In today’s cardiology practice, there are tremendous resources devoted to continuing clinical education and obtaining the latest, state-of-the-art equipment, but is there the same passion for ensuring business operations? Specifically, is AR handled as a top priority? Many practices use the “it’s how we’ve always done it” approach and may be missing some extraordinary opportunities to optimize the RCM process.
Before you say that isn’t the case, consider this: 50-60% of denied claims are never reworked and are simply abandoned, according to the Medical Group Management Association (MGMA). Even more stunning, per the 2019 CAQH Index on Conducting Electronic Business Transactions, only 13% of practices industry-wide use electronically automated prior authorization solutions and instead manage the entire process manually.
So how do you stop and assess your current business flow?

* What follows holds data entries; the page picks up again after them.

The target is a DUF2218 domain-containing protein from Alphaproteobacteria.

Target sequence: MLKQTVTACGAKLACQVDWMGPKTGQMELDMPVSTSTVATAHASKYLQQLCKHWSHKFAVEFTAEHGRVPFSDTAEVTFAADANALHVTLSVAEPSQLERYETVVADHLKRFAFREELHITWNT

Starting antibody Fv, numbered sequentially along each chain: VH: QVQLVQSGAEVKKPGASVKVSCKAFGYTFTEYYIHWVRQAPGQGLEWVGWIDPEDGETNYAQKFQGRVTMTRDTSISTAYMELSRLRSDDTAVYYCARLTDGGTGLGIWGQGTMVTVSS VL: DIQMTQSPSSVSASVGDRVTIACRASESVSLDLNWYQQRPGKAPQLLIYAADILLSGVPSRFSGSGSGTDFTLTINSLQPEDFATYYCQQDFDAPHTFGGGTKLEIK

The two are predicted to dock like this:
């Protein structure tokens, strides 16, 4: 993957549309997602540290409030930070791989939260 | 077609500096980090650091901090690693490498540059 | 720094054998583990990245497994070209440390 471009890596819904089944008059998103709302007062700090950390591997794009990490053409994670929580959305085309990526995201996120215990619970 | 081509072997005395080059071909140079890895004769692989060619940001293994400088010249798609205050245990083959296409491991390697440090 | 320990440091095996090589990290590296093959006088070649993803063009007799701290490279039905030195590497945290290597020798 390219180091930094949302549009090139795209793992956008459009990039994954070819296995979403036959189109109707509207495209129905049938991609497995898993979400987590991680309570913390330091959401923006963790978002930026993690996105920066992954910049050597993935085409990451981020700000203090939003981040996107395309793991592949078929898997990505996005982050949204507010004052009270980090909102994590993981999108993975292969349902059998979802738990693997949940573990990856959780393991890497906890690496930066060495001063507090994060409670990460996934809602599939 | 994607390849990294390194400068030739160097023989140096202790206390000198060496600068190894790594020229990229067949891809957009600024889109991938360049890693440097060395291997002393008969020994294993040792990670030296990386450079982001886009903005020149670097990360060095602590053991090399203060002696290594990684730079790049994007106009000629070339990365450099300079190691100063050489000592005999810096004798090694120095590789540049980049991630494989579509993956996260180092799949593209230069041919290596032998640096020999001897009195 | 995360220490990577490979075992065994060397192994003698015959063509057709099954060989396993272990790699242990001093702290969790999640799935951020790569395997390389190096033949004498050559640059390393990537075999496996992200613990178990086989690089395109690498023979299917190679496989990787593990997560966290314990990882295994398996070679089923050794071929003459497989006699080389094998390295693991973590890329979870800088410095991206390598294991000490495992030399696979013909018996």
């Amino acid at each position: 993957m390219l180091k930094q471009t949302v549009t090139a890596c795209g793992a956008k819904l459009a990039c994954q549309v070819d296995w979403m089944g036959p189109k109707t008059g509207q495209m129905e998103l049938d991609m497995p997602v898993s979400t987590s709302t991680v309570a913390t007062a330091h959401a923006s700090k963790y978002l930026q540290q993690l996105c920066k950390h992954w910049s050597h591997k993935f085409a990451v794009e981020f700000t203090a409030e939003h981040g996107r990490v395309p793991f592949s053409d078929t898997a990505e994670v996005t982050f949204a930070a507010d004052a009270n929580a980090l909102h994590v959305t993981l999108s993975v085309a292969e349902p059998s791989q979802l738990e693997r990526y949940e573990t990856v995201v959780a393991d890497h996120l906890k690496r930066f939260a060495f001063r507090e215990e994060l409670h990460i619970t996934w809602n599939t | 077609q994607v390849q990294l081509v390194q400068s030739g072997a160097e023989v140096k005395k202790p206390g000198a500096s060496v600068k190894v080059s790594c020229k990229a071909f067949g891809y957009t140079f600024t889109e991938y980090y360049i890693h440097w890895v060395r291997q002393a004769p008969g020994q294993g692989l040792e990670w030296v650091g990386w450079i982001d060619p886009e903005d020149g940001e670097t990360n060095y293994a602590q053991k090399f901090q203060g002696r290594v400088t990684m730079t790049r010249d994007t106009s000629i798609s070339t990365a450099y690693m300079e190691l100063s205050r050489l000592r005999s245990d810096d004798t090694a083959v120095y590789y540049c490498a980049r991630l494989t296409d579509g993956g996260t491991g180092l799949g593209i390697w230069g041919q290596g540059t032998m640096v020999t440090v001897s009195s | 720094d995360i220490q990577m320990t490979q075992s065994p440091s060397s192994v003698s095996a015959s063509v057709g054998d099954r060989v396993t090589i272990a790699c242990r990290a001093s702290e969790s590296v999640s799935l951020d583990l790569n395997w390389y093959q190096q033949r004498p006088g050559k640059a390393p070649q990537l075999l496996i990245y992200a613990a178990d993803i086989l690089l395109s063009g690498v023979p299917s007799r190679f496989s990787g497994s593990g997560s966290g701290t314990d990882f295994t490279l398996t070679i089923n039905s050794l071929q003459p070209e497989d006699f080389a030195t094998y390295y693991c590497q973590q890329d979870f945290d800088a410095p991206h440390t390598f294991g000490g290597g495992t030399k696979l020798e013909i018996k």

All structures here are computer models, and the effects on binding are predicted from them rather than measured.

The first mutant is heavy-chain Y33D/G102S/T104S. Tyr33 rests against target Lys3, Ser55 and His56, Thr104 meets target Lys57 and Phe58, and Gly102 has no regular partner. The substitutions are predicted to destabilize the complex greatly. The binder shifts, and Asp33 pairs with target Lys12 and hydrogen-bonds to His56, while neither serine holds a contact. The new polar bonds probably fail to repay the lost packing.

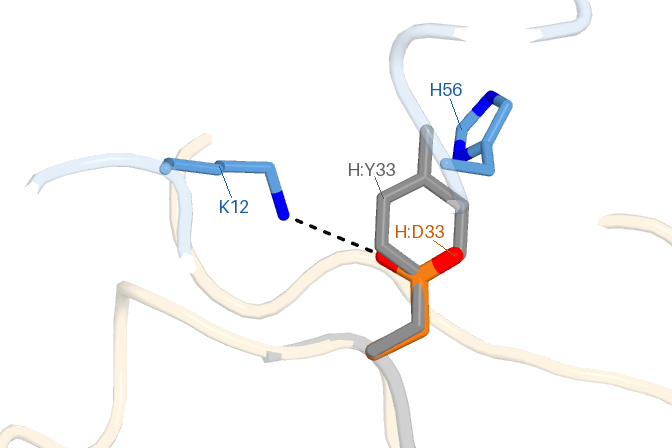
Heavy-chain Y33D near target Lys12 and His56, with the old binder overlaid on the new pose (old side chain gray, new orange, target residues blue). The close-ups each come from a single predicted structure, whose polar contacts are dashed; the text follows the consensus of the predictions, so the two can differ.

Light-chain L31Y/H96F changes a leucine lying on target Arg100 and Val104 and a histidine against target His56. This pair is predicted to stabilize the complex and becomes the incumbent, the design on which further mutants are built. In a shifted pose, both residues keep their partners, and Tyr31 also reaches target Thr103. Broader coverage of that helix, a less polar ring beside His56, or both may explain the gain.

Review Infinx’s MedAxiom webinar from September 2020, entitled “Looking for Revenue? Find out how to Collect on Unpaid Aging A/R During the COVID Crisis”. Find out how you can quickly collect on outstanding 3rd party aging receivables using proprietary software, optimized with artificial intelligence and machine learning capabilities that maximize your A/R collections and profits earned.
Start at the Beginning
No place to start like the beginning. Whether the patient is self-referred or referred from their primary care doctor, your practice is responsible for checking information to make sure that everything is precise and accurate thereby ensuring fast reimbursement and minimal reprocessing.
1. Ensure All Patient Information is Current and Up-to-Date
Whether you obtain information from the referring doctor or the patient, always verify and re-verify insurance eligibility and patient demographic information. Insurance verification should be done before each visit and follow-up appointment to ensure no changes would alter the prearranged payment understanding.
2. Collect All Pertinent Amounts Due Before the Patient Encounter
With today’s automation capabilities, it is virtually effortless to closely (if not precisely) estimate the patient’s portion due and that money should be collected before the patient arrives for their initial treatment or surgery.
Train all employees to handle money conversations politely, yet assertively, and recognize that most patients don’t understand their health insurance. This creates a terrific opportunity for your practice to educate and gently guide patients through the third-party payer maze, improving collections, and the patient experience.
3. Ensure Prior Authorizations are in Place
As stated above, 87% of practices rely on manual prior authorizations — this is cumbersome and time-consuming. By initiating an advanced automation solution using artificial intelligence (AI) with machine learning capabilities, prior authorizations can be processed and followed up in real-time with status available immediately 24/7.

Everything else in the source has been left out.